The Milstar program was begun in the early 1980s as part of the Reagan administration's $180 billion program to strengthen the nuclear arsenal. With the Cold War over, Milstar is now being put forward in slightly scaled back form and as a system that can be adapted for use in nonnuclear conflicts. But critics argue that this task could be handled by simpler equipment for close to half the cost.

While Milstar's ultimate cost remains unclear because of secrecy, technological uncertainty and its being seven years behind, a variety of government officials say it will approach $30 billion over the 20 years from the early 1980s to the turn of the century, which is nearly as much as has been spent separately on the "Star Wars" missile defense system.

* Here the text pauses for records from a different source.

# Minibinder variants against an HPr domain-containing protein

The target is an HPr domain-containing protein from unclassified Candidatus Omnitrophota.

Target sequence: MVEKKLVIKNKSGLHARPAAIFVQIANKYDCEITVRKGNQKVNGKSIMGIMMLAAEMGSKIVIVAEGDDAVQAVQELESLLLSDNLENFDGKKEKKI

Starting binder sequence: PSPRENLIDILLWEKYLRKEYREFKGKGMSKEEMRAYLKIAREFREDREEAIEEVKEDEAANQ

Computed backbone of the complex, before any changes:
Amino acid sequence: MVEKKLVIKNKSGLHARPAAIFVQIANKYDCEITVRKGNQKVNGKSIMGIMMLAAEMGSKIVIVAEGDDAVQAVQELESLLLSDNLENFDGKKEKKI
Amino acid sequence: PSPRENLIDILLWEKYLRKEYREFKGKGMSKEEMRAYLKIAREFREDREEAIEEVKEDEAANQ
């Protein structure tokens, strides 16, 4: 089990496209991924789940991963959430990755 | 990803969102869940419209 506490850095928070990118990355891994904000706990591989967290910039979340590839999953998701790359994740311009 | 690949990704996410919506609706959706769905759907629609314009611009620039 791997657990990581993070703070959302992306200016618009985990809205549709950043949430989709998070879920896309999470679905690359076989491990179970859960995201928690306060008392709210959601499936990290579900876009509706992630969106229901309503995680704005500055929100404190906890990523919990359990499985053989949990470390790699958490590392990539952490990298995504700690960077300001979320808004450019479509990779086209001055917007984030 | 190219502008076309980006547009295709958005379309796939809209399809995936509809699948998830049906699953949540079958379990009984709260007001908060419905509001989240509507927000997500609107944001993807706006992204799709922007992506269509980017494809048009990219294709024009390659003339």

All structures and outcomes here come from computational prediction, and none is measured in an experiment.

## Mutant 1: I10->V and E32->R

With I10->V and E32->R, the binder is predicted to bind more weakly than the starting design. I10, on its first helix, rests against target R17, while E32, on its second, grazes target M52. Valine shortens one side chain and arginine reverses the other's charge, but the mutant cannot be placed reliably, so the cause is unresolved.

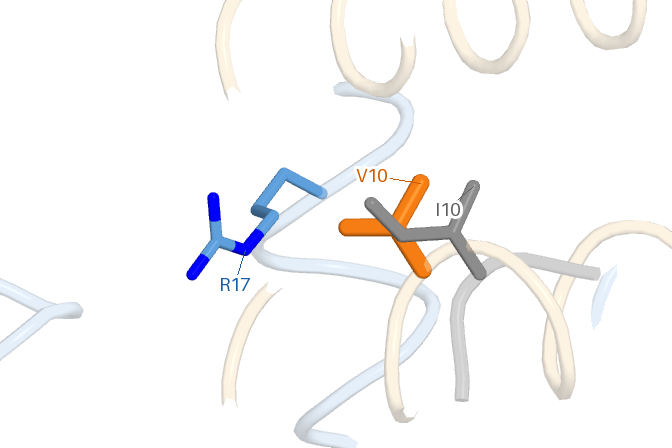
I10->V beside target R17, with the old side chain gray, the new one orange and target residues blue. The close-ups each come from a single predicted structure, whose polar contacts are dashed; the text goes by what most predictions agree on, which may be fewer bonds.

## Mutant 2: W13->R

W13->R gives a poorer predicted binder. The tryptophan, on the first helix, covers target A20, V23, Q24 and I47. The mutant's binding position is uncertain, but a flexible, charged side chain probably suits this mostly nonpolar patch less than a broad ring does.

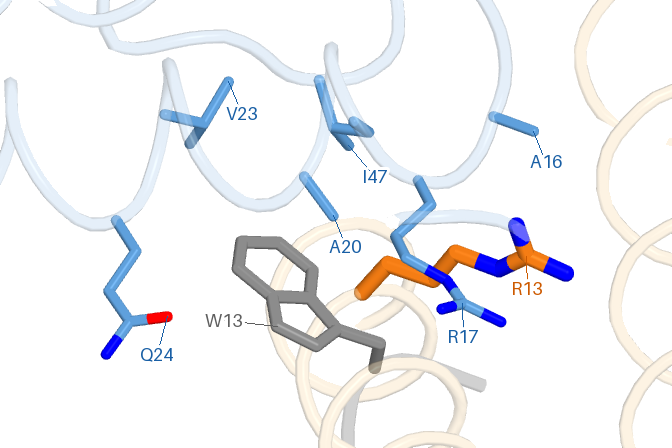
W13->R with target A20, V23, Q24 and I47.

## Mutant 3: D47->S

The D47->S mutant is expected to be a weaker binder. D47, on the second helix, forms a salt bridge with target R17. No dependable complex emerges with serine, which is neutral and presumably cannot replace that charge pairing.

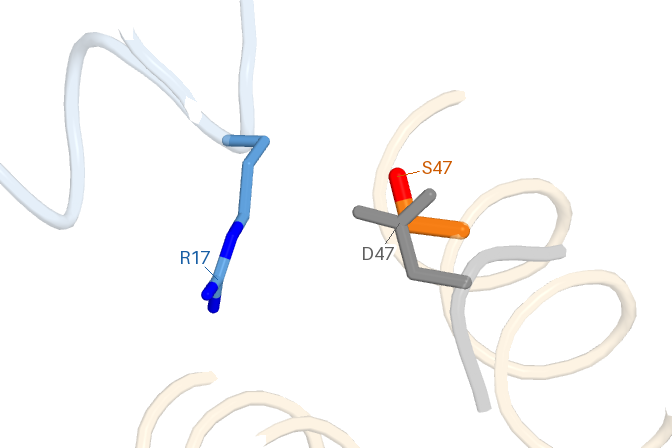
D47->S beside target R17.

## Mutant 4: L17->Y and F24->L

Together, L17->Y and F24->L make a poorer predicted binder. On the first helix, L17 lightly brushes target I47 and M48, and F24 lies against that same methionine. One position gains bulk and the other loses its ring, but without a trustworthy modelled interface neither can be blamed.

"It's difficult to believe you could have a six-month nuclear war, but that's what our strategists planned," said Lou Rodrigues, a senior official of the General Accounting Office, the investigative arm of Congress.

"The Defense Department was committed to the program, and it's very difficult to get them to change gears," said Mr. Rodrigues, who has studied Milstar for three years. "The potential for an all-out nuclear war may be a thing of the past. But it's hard to make people break from the past."

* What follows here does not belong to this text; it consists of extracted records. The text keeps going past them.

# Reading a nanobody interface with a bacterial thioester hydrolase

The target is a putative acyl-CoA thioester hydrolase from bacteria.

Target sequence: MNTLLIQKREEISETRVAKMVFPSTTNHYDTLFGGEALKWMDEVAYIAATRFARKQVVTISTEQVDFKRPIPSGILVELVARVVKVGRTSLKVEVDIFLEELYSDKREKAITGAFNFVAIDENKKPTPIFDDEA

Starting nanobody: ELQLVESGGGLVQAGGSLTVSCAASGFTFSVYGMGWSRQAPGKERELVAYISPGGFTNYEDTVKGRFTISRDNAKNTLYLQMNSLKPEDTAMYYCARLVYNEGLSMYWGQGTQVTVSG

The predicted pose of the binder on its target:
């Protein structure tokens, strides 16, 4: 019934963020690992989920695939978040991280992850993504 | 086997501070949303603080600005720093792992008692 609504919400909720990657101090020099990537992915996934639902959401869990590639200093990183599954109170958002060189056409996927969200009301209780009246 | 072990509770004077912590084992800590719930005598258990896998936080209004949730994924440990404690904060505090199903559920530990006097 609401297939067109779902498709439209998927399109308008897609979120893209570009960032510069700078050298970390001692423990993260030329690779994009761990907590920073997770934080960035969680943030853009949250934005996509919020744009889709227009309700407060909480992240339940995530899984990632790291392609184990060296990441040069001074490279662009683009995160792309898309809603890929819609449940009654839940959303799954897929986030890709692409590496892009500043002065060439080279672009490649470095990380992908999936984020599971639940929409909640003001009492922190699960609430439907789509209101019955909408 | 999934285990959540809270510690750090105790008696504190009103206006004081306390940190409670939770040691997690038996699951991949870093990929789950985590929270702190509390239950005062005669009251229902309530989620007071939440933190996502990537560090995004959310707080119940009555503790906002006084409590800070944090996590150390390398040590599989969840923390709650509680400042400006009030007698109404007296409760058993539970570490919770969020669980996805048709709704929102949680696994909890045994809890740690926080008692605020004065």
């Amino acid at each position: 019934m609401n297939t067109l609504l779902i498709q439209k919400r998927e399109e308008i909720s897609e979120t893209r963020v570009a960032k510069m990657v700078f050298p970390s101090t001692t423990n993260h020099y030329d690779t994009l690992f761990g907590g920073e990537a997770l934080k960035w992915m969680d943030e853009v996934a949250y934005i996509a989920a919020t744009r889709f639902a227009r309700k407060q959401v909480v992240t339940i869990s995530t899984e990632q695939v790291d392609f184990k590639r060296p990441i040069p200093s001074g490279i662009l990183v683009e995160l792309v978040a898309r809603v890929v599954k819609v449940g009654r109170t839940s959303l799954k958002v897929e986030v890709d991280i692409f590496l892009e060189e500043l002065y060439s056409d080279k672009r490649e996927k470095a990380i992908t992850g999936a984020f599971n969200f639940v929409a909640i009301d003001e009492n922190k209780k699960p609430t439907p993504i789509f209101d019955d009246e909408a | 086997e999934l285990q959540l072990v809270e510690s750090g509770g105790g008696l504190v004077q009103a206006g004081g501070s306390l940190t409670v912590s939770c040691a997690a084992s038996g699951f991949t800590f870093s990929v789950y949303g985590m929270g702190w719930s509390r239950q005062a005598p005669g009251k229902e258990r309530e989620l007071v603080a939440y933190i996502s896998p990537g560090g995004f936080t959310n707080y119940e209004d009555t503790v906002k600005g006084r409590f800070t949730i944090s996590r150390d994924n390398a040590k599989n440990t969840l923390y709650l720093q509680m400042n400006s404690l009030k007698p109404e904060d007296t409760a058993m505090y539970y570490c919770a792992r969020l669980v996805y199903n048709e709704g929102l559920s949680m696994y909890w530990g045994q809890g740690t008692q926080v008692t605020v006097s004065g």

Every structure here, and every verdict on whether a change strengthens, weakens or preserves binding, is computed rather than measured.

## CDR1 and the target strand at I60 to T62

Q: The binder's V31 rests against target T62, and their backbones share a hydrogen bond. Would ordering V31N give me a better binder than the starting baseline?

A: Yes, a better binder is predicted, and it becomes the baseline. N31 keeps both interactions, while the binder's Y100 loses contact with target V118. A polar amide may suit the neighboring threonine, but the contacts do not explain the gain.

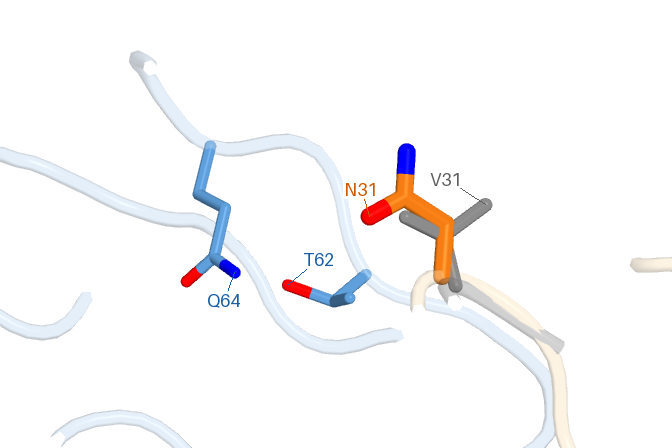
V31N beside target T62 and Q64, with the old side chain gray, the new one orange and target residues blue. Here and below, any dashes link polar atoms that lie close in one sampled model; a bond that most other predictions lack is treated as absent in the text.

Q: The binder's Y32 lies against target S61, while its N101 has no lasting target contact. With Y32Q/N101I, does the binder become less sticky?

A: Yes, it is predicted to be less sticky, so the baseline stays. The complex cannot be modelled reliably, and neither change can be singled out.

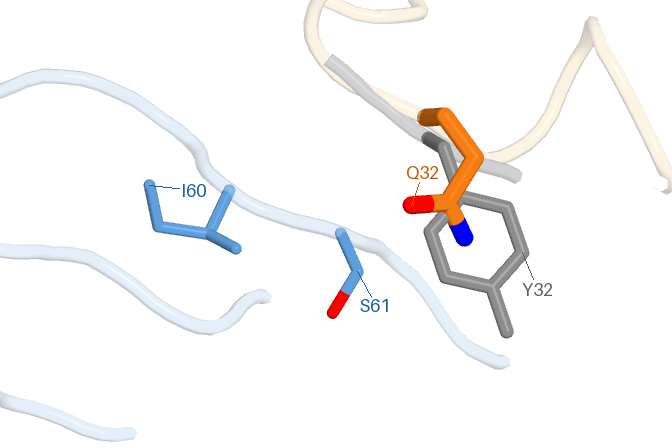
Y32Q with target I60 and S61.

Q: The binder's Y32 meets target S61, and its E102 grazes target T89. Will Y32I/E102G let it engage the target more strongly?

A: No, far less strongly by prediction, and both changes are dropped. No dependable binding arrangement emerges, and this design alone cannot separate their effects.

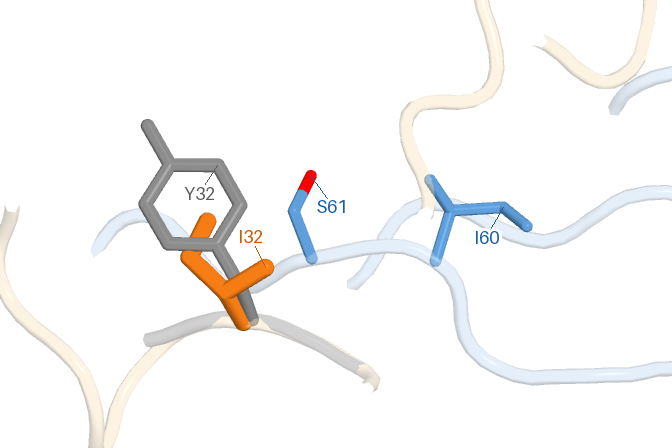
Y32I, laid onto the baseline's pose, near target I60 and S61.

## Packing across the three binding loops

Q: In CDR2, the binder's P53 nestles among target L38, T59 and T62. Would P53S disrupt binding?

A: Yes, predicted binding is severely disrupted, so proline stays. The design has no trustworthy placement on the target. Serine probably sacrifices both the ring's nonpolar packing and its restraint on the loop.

The research and development costs of Milstar remain secret, but an analysis of Pentagon records suggests that this part of the total expense has reached $8 billion.

In addition, the six Milstar spacecraft themselves are the most expensive communications satellites ever designed, costing up to $1.4 billion apiece. Combining the satellites with the rockets to put them in orbit, the space hardware part of the project will cost about $10 billion.

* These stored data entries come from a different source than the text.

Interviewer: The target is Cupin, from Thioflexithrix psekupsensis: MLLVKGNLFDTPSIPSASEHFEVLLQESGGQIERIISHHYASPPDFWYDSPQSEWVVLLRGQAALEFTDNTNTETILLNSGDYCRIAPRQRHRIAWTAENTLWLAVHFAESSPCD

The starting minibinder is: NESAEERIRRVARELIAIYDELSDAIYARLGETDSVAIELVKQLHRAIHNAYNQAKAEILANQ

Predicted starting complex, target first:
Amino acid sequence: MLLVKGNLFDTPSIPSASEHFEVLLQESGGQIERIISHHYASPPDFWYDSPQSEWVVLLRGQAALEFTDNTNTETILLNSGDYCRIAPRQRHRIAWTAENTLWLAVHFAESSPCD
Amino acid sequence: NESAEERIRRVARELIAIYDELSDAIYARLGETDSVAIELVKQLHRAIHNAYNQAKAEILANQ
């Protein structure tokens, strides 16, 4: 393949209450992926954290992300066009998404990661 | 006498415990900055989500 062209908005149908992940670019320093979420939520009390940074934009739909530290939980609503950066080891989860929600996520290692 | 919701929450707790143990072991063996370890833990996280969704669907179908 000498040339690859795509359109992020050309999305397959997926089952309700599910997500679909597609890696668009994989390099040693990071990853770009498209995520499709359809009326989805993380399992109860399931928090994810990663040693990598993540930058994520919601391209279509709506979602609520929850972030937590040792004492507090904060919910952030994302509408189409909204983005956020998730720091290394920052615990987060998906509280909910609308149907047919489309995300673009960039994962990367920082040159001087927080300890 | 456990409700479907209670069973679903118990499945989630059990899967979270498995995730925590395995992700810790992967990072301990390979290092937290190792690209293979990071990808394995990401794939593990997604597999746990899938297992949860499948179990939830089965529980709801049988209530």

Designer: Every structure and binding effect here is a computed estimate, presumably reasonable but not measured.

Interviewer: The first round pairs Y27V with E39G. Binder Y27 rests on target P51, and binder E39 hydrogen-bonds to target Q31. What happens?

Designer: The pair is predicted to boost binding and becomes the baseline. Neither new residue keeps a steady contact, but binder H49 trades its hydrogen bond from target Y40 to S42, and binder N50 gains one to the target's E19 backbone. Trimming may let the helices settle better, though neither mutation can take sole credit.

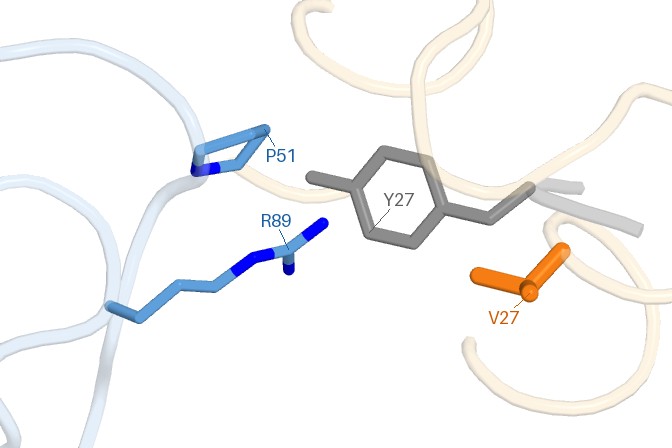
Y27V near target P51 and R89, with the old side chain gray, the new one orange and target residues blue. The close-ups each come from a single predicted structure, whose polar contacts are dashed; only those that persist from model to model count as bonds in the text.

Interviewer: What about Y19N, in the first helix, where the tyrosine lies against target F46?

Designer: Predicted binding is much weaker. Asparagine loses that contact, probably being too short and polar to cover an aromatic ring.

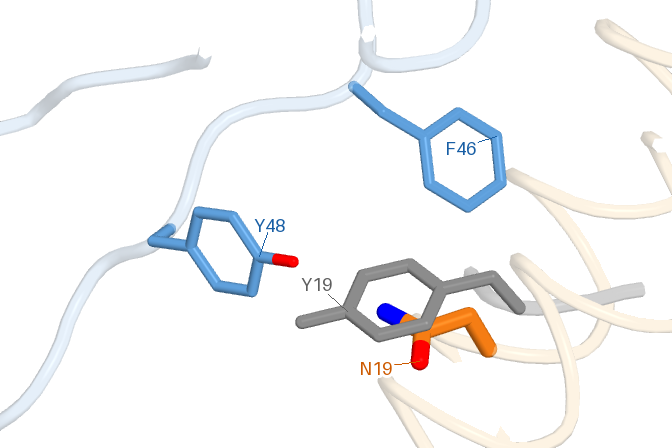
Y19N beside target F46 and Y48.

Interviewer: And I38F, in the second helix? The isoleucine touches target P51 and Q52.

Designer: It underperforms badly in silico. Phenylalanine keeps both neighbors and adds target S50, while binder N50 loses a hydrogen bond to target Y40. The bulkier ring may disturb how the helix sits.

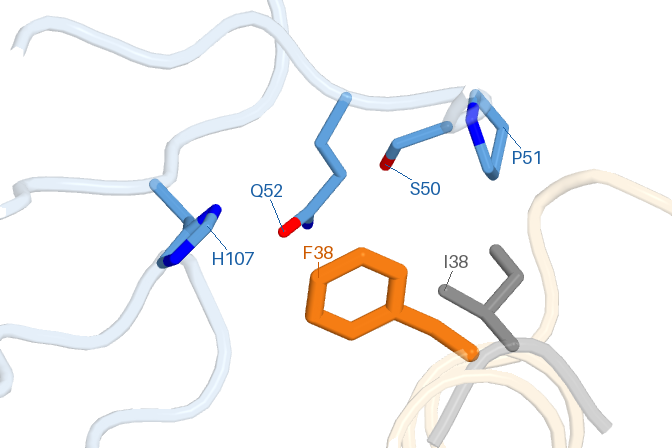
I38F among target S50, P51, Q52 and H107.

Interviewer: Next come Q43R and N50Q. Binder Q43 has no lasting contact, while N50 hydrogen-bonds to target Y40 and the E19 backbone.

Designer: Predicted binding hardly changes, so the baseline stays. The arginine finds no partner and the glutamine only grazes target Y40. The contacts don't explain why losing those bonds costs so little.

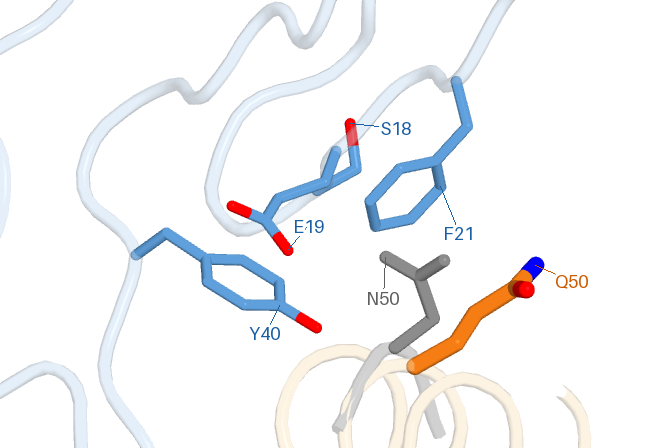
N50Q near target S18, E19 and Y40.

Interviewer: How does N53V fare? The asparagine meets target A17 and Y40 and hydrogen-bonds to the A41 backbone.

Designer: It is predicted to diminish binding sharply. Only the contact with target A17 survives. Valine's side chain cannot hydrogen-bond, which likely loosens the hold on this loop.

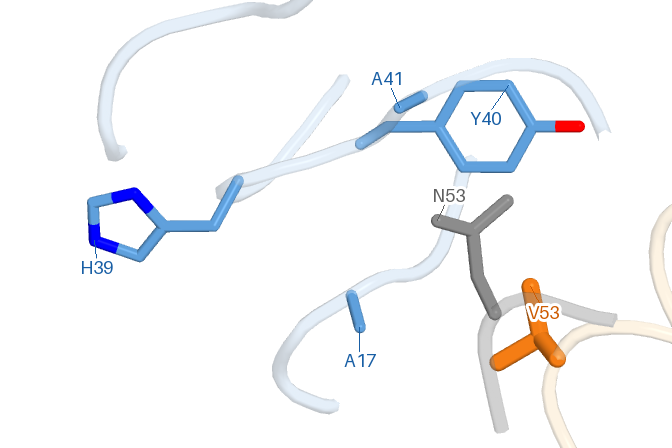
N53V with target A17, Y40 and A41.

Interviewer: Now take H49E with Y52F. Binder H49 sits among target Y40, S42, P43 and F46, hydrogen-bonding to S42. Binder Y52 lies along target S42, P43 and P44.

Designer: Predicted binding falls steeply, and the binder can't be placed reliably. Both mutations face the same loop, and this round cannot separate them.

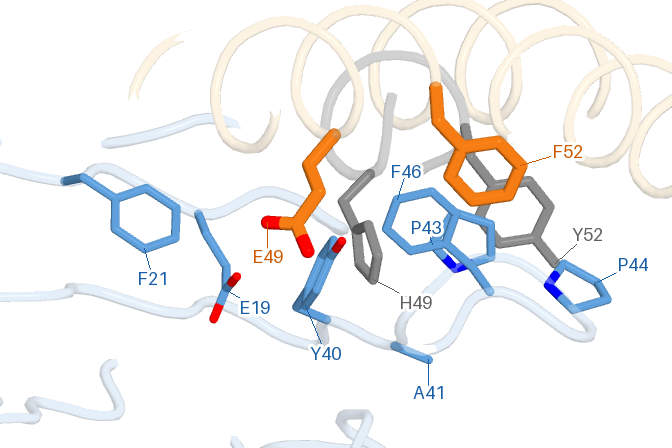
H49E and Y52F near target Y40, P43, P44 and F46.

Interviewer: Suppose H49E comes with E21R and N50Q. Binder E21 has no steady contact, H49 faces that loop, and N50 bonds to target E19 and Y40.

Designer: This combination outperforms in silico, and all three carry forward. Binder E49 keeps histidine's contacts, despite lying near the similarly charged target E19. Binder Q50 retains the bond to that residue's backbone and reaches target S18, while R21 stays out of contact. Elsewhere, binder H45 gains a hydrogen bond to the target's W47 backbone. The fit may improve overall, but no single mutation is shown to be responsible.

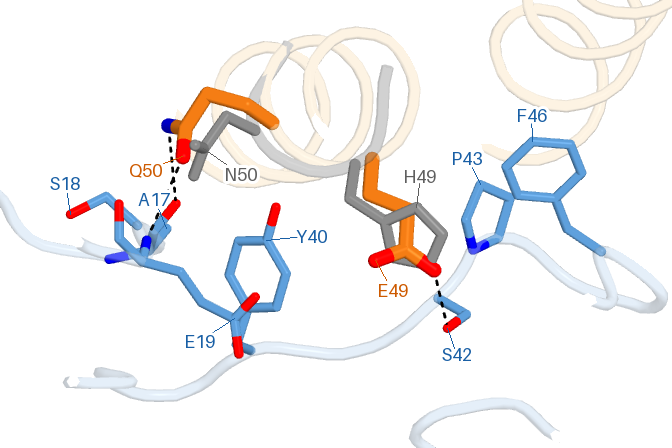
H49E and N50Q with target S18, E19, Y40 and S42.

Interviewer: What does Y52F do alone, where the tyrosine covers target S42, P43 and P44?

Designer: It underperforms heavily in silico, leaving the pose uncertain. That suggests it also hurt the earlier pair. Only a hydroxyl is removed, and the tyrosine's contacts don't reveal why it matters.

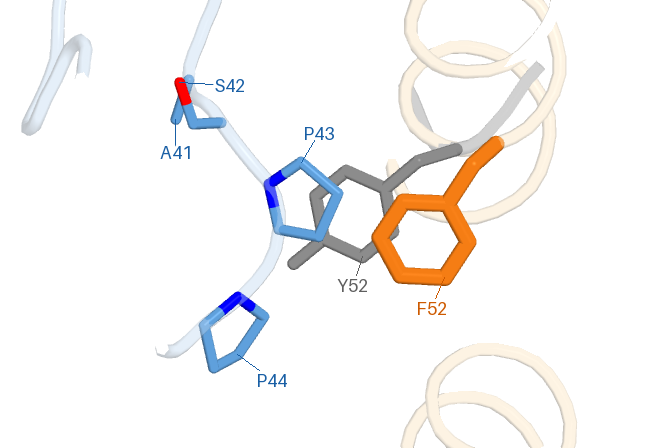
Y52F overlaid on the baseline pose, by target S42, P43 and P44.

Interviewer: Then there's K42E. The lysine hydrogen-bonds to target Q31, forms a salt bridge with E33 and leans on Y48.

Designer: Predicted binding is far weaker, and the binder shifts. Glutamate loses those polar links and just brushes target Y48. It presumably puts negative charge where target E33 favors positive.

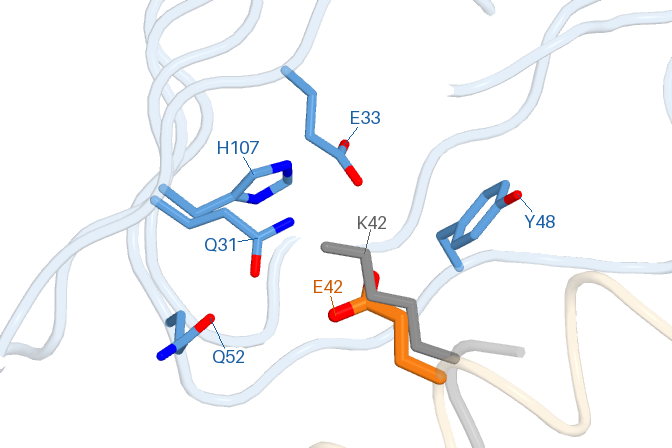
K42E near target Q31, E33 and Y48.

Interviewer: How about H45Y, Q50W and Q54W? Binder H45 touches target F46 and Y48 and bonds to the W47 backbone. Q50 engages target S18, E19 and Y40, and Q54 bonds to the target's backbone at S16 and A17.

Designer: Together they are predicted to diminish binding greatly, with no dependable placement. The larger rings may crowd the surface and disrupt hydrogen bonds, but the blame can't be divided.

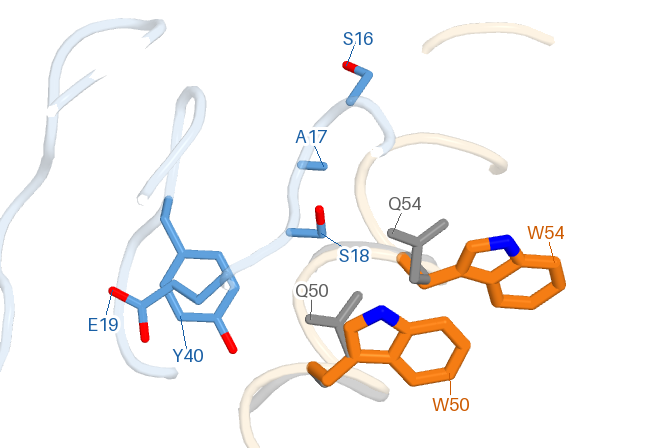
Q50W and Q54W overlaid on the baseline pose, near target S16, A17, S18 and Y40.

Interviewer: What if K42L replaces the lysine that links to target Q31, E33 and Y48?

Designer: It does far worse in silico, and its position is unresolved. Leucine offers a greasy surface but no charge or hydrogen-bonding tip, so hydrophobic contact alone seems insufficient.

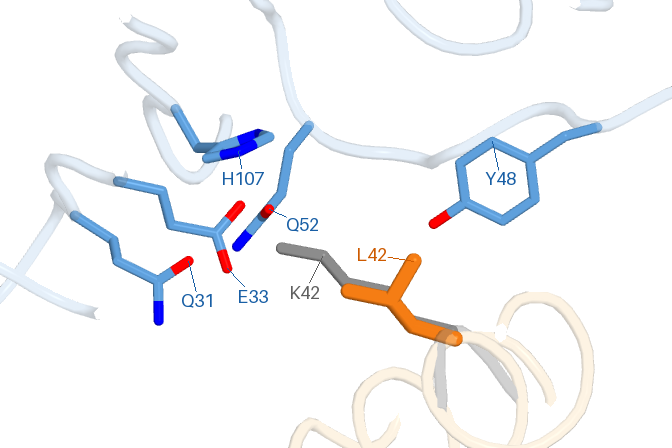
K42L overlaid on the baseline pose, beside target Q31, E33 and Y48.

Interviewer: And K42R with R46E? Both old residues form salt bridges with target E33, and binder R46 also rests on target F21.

Billions more are being spent on thousands of portable computer terminals and data links to connect commanders, covert special operations units and generals in tractor-trailer trucks that would serve as mobile command centers.

Milstar, which is military shorthand for "military, strategic, tactical and relay system," was conceived as the solution to decades of frustration over the problem of commanding U.S. forces in wartime, according to Pentagon officials and the Lockheed Missile and Space Co., the prime contractor for the project. It was to be an indestructible central nervous system coordinating missiles, bombers and submarines, a seamless web of leaders, weapons controls, communications and battlefield intelligence.

Once highly secret, the program was first exposed to general debate four years ago. In the first public government report on the program, the Senate Armed Services Committee said, "the Department of Defense has not justified the extraordinary expense of this overdesigned system."

In the past two years, the system has been scaled down. With two satellites completed, the final four will be adapted to meet the needs of commanders fighting conflicts the size of the rTC Persian Gulf war, and redesigned to make them less sophisticated and more practical, though no less costly.

The first Milstar launching is scheduled for Feb. 5 at Cape Canaveral. The House Government Operations Committee plans hearings on the satellites that week.

The Pentagon could still cancel or alter the program and save billions of dollars, Mr. Rodrigues said. "The capability that we're seeking via the Milstar program could have been gotten, and still could be gotten, for about $18 billion less if they change their approach," he said.